Posted inTime In 2019

Russian design showcase

Made in Russia is a celebration of retro Soviet designs

Fascinated with the USSR, Russian author Michael Idov, a contributing editor for New York magazine, pays tribute to Soviet design in his new tome. Made in Russia is a visual journey through kooky design, retro colours and the unsung heroes of Soviet style.

Why publish a book now on the subject?
Ten years ago it would have been too early. And in 10 more years, most of these actual physical objects will be gone. The Russians are generally, and somewhat understandably, uninterested in preserving them. So it seems like the right time. Plus, it’s in fashion. I mean, they sell Lomo cameras in hipster gift shops.

Why are you so fascinated with Soviet design?
I grew up in the Soviet Union, one of the last generations to do so – I was 15 when it collapsed. So my obsession with the most mundane Soviet objects is part nostalgia, part irony and part memory game. I’m trying to remember that era as it was, not something from a history book. Because the truth about the life of a late-Soviet child – well, any child anywhere, really – was that a pair of jeans, an arcade game, a tape deck carried more weight than distant fairy-tale figures like Brezhnev or Reagan. To live in the USSR was to be hyper-aware of good design, because there was so little of it around. You could obsess over a gas lighter. In a way, you lose that purity of appreciation when you’re surrounded by an abundance of design.

Why has it evolved the way it has?
There are two answers to this. There was the ‘academic’ Soviet design: under Khrushchev, there appeared this institute called the All-Union Institute of Technical Aesthetics, basically a federal design shop. The people working in it were quite creative, and had access to all the right Western magazines, and their stuff even won international design competitions. But none of it ever made it into production. Meanwhile, the Soviet manufacturers were taking Western goods apart and reverse-engineering them. Some Communist big shot would come back from a foreign trip, give his employees a German radio and say, ‘Make one like it.’ So what came off the assembly lines was this amazing mix of cribbed Western technology, amateurish inspiration and guesswork.

Why do you think Russian design has come back in vogue?
I think there’s a mass craving for shabbiness right now.
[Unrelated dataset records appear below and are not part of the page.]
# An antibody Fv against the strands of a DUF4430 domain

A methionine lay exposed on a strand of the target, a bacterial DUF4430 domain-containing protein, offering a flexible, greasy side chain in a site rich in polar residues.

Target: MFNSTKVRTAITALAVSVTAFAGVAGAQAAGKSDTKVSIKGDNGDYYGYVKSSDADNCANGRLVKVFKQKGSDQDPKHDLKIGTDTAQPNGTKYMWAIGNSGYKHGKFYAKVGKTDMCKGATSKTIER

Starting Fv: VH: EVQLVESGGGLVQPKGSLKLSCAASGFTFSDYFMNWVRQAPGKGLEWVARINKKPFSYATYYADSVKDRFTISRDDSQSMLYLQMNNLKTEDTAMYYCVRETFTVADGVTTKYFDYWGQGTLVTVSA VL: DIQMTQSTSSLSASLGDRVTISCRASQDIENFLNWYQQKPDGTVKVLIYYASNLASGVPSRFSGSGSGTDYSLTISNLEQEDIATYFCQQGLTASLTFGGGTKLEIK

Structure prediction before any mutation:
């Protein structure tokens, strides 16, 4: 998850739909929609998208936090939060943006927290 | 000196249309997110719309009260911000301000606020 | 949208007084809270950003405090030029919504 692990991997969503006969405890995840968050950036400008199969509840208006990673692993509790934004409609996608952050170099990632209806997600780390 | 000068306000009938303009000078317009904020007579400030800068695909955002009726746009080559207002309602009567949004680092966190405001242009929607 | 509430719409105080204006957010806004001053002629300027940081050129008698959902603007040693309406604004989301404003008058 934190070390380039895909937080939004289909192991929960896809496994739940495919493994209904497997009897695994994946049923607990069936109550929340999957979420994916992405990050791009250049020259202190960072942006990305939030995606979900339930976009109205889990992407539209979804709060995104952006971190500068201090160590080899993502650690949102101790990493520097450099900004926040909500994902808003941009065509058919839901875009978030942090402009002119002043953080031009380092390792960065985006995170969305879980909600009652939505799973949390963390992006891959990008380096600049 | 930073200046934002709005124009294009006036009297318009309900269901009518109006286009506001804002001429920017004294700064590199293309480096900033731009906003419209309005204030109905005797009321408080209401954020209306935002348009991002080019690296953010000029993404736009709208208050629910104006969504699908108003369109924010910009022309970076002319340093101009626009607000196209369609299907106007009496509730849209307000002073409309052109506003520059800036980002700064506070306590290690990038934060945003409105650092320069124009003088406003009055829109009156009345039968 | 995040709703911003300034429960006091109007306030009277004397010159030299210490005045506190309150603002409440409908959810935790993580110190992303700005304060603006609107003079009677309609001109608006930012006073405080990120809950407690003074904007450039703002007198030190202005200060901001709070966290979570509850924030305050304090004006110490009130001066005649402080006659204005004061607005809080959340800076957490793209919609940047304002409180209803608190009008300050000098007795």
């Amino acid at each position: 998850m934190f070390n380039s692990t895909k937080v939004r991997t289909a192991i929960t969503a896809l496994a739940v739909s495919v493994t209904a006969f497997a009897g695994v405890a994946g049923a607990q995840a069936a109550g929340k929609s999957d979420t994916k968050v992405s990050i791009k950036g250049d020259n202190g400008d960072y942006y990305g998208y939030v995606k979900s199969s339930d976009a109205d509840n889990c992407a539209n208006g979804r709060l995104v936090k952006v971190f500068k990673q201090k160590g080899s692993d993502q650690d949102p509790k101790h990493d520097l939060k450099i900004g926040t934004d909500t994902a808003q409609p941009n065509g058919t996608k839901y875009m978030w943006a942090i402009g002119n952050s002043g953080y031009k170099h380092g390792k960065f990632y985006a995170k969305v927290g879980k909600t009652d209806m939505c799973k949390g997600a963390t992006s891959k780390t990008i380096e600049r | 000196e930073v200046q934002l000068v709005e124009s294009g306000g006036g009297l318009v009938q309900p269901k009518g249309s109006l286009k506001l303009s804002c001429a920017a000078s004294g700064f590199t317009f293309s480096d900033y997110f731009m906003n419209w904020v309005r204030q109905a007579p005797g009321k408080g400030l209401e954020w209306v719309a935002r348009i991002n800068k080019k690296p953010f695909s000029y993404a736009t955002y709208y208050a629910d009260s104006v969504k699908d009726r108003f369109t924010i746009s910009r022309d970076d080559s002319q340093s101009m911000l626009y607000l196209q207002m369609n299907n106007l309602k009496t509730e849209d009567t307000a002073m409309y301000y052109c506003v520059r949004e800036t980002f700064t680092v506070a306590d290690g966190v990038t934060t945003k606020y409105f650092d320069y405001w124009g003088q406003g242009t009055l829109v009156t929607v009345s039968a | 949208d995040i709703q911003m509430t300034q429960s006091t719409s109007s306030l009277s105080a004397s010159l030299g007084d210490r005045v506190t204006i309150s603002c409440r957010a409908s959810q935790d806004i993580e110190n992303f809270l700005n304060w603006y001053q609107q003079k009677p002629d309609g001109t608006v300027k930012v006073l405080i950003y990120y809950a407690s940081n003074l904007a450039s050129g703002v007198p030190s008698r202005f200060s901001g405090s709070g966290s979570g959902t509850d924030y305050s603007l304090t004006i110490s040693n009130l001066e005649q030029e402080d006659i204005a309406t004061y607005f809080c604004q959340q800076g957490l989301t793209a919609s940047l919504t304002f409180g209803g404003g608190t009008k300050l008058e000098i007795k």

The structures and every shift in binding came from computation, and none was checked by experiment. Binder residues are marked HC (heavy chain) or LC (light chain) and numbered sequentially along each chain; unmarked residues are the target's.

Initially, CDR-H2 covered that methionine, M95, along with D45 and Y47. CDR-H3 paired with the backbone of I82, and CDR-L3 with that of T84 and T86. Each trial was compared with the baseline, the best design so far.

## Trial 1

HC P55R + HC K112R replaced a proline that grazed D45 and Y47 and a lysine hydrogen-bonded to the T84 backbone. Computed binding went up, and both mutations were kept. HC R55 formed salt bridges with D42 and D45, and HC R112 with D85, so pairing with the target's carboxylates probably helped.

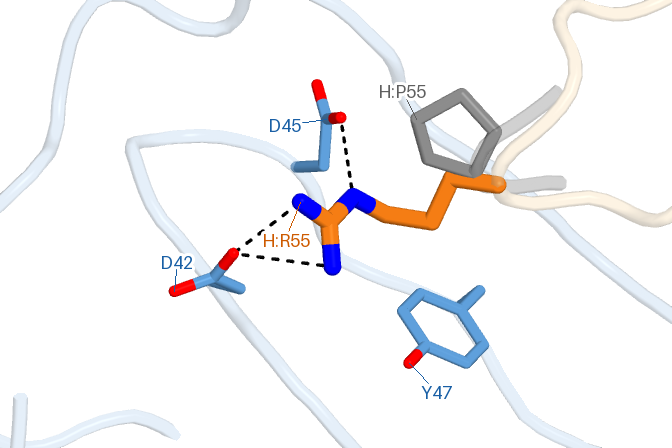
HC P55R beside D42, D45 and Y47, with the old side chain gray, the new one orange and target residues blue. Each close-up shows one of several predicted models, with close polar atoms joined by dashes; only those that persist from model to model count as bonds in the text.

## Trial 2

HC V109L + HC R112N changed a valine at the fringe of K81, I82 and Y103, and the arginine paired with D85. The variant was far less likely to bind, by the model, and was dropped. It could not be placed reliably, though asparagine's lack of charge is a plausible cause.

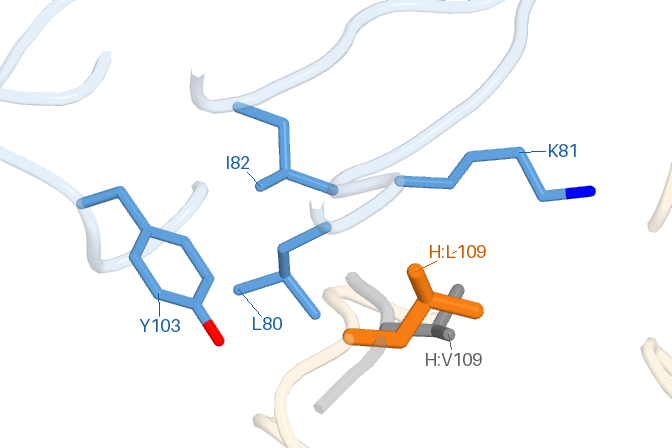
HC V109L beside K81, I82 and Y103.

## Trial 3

Technology, especially the technology of the image, has become so slick that we’re beginning to want something imperfect. That’s why people download apps that make their digital photos look like they were taken with a Lomo camera. There’s something about Soviet design that scratches that itch. These objects are not unfamiliar, but they’re not quite right either – there’s an alternate-reality feeling to them.
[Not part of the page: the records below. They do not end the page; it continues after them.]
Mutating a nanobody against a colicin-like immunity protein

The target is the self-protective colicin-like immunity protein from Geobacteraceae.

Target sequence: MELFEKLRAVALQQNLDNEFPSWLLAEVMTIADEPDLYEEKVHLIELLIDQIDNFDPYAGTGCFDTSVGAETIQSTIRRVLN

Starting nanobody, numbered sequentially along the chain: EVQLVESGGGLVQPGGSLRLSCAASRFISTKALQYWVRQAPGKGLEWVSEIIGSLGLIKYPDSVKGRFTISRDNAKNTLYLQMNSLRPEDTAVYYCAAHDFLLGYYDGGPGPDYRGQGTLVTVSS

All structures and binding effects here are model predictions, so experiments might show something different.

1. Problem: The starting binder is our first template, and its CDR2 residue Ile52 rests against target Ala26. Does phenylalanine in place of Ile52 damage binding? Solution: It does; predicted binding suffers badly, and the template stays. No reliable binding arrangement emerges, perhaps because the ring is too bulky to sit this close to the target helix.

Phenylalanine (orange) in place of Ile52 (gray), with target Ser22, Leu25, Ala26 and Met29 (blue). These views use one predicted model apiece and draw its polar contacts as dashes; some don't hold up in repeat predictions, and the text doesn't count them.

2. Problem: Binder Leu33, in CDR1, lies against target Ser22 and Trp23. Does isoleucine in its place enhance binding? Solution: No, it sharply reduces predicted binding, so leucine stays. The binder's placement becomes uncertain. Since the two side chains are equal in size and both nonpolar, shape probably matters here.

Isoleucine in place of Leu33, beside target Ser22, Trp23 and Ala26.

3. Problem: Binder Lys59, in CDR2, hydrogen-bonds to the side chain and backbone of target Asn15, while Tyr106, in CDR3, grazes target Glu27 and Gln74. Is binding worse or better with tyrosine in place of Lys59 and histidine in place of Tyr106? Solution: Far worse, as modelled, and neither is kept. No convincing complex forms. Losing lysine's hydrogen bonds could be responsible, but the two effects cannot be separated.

What do you believe Soviet design represents?
To be unsentimental about it, it represents a deeply isolated country’s attempt to give its people some toys to play with so they don’t grow restless. The ’60s explosion in Soviet consumer goods directly followed the famous Kitchen Debates, where Nixon taunted Khrushchev with Cadillacs, dishwashers and cola. Once Khrushchev saw his proud Soviets fight for a plastic bag, he knew the Party had to give them nice things, and fast. The challenge was to make those nice things in the total absence of a market economy, and that’s why they look so delightfully weird.

In your eyes, what embodies design genius?

Simplicity, a clear sense of ancestry, tactile pleasure and respect for the real world – the knowledge that objects don’t live in sterile spaces. I may have accidentally described a Barbour Bedale coat just now, or a Vespa, or a Naoto Fukasawa humidifier.